What James Madison University is doing to its varsity athletic programs is a travesty. But what Washington is doing to JMU is even worse.
JMU’s board of visitors has voted to kill off 10 varsity sports programs — seven for men and three for women — as of July 1. The sports, from archery to track to fencing, are not the big-time, big-bucks programs that invite so much corruption at schools large and small. Rather, they represent college athletics as it should be: an endeavor devoted to excellence for its own sake. Unfortunately, because of idiotic bureaucratic edicts from D.C., they will have to go.
JMU says it is making the changes to comply with Title IX, but that is not quite right. The school is making the changes to comply with perverted interpretations of Title IX. Those interpretations, which rely on a strange view of the notion of proportionality, demand that athletic opportunities for male and female students reflect the proportion of male and female students enrolled, without any recognition of life in the real world.
In the real world, lower percentages of women than men are interested in sports. (Think about it: How many women’s magazines carry college football previews or betting-pool grids for the NCAA playoffs?) As a result, schools across the country have had to shut down thriving men’s teams to maintain the false parity Title IX now effectively demands.

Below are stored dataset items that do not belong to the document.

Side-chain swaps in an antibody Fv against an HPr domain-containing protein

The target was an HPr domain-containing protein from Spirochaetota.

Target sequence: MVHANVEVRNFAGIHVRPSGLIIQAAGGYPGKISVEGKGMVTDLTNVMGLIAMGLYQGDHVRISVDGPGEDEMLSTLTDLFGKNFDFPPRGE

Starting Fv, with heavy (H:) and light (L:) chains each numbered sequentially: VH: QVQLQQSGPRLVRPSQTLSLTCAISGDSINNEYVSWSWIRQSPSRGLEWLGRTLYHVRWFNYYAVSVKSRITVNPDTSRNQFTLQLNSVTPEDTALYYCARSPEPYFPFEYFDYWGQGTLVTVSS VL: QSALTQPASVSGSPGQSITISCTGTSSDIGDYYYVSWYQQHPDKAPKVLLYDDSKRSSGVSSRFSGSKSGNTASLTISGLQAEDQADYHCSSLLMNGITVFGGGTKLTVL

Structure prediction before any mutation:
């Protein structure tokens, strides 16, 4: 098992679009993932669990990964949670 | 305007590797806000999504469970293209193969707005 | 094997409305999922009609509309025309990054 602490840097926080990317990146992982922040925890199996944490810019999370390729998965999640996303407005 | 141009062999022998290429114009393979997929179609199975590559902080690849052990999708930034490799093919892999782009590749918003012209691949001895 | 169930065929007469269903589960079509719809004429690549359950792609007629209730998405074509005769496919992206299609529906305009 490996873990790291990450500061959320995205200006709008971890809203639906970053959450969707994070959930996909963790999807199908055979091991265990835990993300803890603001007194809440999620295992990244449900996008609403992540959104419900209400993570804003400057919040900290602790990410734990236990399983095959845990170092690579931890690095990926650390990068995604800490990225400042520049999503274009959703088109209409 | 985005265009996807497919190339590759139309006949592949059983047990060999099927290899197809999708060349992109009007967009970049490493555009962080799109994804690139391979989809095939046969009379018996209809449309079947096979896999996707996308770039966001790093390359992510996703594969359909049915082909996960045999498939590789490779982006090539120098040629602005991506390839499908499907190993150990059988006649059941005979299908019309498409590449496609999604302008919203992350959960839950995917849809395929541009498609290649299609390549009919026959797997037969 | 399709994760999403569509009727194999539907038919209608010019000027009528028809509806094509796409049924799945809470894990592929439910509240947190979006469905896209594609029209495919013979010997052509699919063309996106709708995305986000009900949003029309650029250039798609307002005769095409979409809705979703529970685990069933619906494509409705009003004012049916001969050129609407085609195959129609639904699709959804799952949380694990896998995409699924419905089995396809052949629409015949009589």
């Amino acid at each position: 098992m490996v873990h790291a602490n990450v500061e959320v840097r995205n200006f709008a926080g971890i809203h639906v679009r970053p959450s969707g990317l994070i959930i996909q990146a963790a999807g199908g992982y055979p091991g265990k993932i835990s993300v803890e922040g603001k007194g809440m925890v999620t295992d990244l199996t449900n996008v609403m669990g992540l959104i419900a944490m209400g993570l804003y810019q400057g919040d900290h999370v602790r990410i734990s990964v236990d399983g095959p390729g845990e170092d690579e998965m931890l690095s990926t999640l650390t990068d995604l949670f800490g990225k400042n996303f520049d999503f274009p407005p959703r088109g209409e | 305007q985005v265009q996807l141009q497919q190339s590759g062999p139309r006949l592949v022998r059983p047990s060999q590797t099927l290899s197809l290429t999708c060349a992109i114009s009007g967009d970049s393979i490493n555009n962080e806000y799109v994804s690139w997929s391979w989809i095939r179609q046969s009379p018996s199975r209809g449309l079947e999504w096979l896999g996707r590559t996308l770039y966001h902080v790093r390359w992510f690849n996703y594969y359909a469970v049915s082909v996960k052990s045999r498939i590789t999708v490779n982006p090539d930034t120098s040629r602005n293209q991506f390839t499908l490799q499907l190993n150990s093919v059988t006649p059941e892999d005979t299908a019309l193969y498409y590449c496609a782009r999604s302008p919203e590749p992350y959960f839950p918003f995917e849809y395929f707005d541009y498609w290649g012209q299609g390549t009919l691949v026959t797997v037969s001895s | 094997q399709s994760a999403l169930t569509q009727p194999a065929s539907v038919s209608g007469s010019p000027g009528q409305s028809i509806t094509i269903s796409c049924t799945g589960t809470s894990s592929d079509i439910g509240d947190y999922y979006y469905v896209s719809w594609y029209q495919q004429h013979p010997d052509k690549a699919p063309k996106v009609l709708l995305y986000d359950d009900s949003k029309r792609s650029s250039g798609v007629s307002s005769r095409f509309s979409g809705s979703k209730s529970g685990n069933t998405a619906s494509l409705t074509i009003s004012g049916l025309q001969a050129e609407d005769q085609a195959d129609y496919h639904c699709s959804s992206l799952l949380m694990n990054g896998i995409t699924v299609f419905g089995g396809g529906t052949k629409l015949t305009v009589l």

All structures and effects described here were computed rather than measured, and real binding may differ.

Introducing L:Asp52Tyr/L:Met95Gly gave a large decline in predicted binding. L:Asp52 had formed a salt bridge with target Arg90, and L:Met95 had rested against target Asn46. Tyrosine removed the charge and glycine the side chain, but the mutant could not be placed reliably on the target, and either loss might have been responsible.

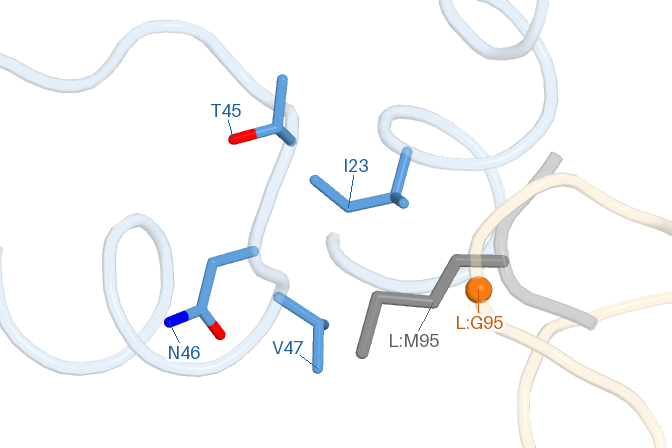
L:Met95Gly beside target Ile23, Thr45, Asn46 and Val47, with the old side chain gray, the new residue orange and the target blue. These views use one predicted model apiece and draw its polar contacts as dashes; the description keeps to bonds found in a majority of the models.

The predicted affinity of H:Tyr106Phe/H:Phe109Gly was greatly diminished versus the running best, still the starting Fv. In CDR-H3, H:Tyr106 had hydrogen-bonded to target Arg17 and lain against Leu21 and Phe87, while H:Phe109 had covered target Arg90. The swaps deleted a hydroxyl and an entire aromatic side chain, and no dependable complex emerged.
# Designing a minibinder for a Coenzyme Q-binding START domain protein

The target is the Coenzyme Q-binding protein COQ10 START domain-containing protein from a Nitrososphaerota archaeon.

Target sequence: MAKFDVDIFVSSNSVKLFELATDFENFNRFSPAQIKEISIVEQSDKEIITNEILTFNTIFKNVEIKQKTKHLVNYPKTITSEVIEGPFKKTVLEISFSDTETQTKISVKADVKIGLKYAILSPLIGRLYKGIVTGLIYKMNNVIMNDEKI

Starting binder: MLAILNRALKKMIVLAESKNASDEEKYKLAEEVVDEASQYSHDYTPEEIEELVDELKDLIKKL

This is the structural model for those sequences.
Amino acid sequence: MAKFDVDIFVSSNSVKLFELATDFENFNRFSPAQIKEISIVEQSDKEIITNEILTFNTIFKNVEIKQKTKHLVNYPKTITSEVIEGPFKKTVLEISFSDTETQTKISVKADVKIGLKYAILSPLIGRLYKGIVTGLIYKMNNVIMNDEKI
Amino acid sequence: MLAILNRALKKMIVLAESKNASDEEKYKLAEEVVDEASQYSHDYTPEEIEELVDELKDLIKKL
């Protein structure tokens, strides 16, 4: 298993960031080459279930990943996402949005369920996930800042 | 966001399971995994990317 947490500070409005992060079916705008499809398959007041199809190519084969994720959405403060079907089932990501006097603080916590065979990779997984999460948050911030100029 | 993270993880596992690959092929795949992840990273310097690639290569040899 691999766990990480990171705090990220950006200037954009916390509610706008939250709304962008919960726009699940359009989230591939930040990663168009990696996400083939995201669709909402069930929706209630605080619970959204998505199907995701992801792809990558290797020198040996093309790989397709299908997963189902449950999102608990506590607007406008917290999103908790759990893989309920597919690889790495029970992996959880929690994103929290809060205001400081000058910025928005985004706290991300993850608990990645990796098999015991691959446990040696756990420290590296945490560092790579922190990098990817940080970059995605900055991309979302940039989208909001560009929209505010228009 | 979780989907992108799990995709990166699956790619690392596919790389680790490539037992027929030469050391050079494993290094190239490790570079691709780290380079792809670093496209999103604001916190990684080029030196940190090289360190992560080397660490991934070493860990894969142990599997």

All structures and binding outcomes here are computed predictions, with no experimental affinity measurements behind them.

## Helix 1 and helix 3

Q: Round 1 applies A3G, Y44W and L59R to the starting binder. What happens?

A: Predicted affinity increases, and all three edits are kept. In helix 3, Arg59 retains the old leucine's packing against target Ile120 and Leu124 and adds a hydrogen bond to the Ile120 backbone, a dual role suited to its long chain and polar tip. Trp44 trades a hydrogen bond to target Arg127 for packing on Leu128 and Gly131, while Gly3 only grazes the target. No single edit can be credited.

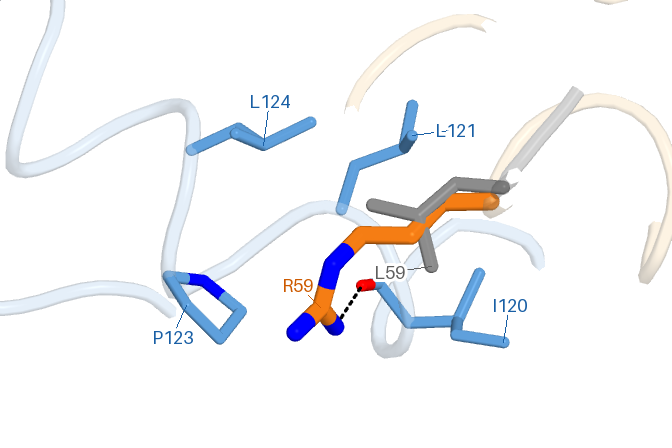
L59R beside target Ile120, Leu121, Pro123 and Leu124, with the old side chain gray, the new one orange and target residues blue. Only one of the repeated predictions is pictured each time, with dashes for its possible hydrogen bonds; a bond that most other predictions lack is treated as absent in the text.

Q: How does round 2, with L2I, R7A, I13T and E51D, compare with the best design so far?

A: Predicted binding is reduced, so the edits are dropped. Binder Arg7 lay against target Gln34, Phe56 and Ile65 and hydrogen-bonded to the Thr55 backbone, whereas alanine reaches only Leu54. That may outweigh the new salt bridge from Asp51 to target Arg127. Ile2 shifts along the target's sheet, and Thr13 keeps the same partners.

According to the General Accounting Office, Title IX has forced schools to kill off more than 170 wrestling programs, 80 tennis teams, 70 gymnastics teams, and 45 track teams — all men’s. How does that help women?
It wasn’t supposed to be this way. The original legislation, modeled after the Civil Rights Act, was passed to guarantee equal opportunity in education generally. It reads: “No person in the United States shall, on the basis of sex, be excluded from participation in, be denied the benefits of, or be subjected to discrimination under any education program or activity receiving Federal financial assistance.”
The law does not mandate quotas. In fact, it specifically forbids them: “Nothing [in the law] shall be interpreted to require any educational institution to grant preferential or disparate treatment to the members of one sex on account of an imbalance which may exist with respect to the total number or percentage of persons of that sex participating in or receiving the benefits of any federally supported program or activity, in comparison with the total number or percentage of persons of that sex in any community, State, section, or other area.”
However, policy interpretations by unelected bureaucrats and federal court rulings that have raised those interpretations to the level of holy writ have turned Title IX into a program that does not so much expand opportunities for women as it denies opportunities to men.
It’s true that Title IX has opened new vistas for athletically inclined women. The number of girls who play highschool sports has grown from about 300,000 to about 3 million. But that does not mean young women have as much interest in sports as young men do. If they did, then to achieve parity schools would not have to shut down men’s programs. They could simply offer more sports for women, and equal numbers of women would show up for tryouts.
But that doesn’t happen. The resulting travesty: A law passed to prevent discrimination in education on the basis of sex now forces colleges such as JMU to shut down men’s sports teams because they are men’s teams. It’s time for Congress to revisit the statute so schools don’t have to treat sports programs like a zero-sum game.